__What to produce__:
Return the stretch from the line with "Structural biologist: It" through the line with "Biochemist: What comes" in the data below, character for character, skipping all pictures.

__Listed entries__:

···

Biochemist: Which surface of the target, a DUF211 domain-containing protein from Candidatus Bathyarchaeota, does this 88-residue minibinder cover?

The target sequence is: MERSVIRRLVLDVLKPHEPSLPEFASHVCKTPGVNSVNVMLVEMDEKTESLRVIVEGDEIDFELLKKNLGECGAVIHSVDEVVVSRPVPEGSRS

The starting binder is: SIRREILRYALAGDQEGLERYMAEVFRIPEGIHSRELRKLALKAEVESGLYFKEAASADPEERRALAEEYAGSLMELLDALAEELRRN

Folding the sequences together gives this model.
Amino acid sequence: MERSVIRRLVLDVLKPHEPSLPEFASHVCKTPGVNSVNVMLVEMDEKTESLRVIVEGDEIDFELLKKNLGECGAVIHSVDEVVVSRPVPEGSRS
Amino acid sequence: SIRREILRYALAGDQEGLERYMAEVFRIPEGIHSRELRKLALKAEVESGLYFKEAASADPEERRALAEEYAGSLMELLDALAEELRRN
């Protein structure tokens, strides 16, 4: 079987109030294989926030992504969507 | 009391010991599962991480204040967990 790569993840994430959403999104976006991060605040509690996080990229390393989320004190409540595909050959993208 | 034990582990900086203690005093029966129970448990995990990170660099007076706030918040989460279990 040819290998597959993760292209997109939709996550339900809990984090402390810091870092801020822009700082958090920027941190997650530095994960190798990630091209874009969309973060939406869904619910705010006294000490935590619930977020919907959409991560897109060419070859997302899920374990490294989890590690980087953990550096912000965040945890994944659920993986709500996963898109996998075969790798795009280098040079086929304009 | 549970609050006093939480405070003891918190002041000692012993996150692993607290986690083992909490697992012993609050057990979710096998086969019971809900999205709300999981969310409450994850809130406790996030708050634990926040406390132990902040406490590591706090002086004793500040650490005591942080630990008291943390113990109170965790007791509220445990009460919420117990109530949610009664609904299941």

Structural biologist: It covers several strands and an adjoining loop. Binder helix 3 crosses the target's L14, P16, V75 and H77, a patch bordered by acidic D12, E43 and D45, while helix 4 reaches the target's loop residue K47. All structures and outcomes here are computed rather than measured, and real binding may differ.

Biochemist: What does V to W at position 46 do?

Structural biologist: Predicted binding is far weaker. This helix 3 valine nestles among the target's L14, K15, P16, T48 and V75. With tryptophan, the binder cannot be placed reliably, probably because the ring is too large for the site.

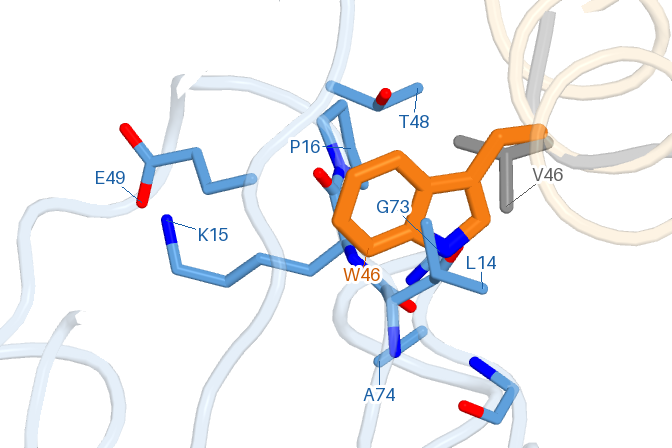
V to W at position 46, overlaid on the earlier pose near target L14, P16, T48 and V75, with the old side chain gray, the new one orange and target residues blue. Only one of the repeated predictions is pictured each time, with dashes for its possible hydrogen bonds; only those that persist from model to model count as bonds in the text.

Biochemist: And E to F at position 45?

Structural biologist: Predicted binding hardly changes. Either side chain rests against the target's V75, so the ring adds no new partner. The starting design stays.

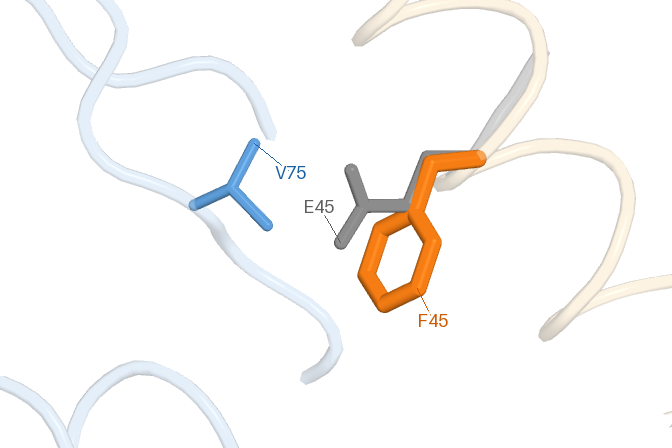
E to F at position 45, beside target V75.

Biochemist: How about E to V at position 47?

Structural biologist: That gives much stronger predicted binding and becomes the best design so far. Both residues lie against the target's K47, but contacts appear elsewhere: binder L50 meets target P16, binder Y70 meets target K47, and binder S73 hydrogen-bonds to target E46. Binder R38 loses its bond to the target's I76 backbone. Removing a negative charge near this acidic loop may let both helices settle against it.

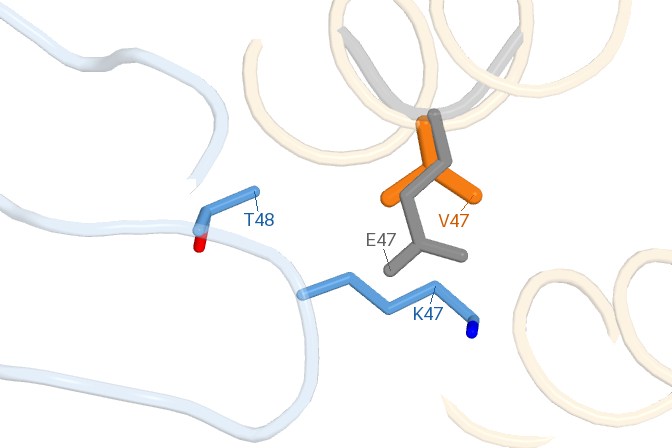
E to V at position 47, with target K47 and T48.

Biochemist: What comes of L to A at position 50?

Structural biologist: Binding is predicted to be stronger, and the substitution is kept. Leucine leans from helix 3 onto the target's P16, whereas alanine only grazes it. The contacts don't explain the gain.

···

__Solution to this problem__:
Structural biologist: It covers several strands and an adjoining loop. Binder helix 3 crosses the target's L14, P16, V75 and H77, a patch bordered by acidic D12, E43 and D45, while helix 4 reaches the target's loop residue K47. All structures and outcomes here are computed rather than measured, and real binding may differ.

Biochemist: What does V to W at position 46 do?

Structural biologist: Predicted binding is far weaker. This helix 3 valine nestles among the target's L14, K15, P16, T48 and V75. With tryptophan, the binder cannot be placed reliably, probably because the ring is too large for the site.

V to W at position 46, overlaid on the earlier pose near target L14, P16, T48 and V75, with the old side chain gray, the new one orange and target residues blue. Only one of the repeated predictions is pictured each time, with dashes for its possible hydrogen bonds; only those that persist from model to model count as bonds in the text.

Biochemist: And E to F at position 45?

Structural biologist: Predicted binding hardly changes. Either side chain rests against the target's V75, so the ring adds no new partner. The starting design stays.

E to F at position 45, beside target V75.

Biochemist: How about E to V at position 47?

Structural biologist: That gives much stronger predicted binding and becomes the best design so far. Both residues lie against the target's K47, but contacts appear elsewhere: binder L50 meets target P16, binder Y70 meets target K47, and binder S73 hydrogen-bonds to target E46. Binder R38 loses its bond to the target's I76 backbone. Removing a negative charge near this acidic loop may let both helices settle against it.

E to V at position 47, with target K47 and T48.

Biochemist: What comes of L to A at position 50?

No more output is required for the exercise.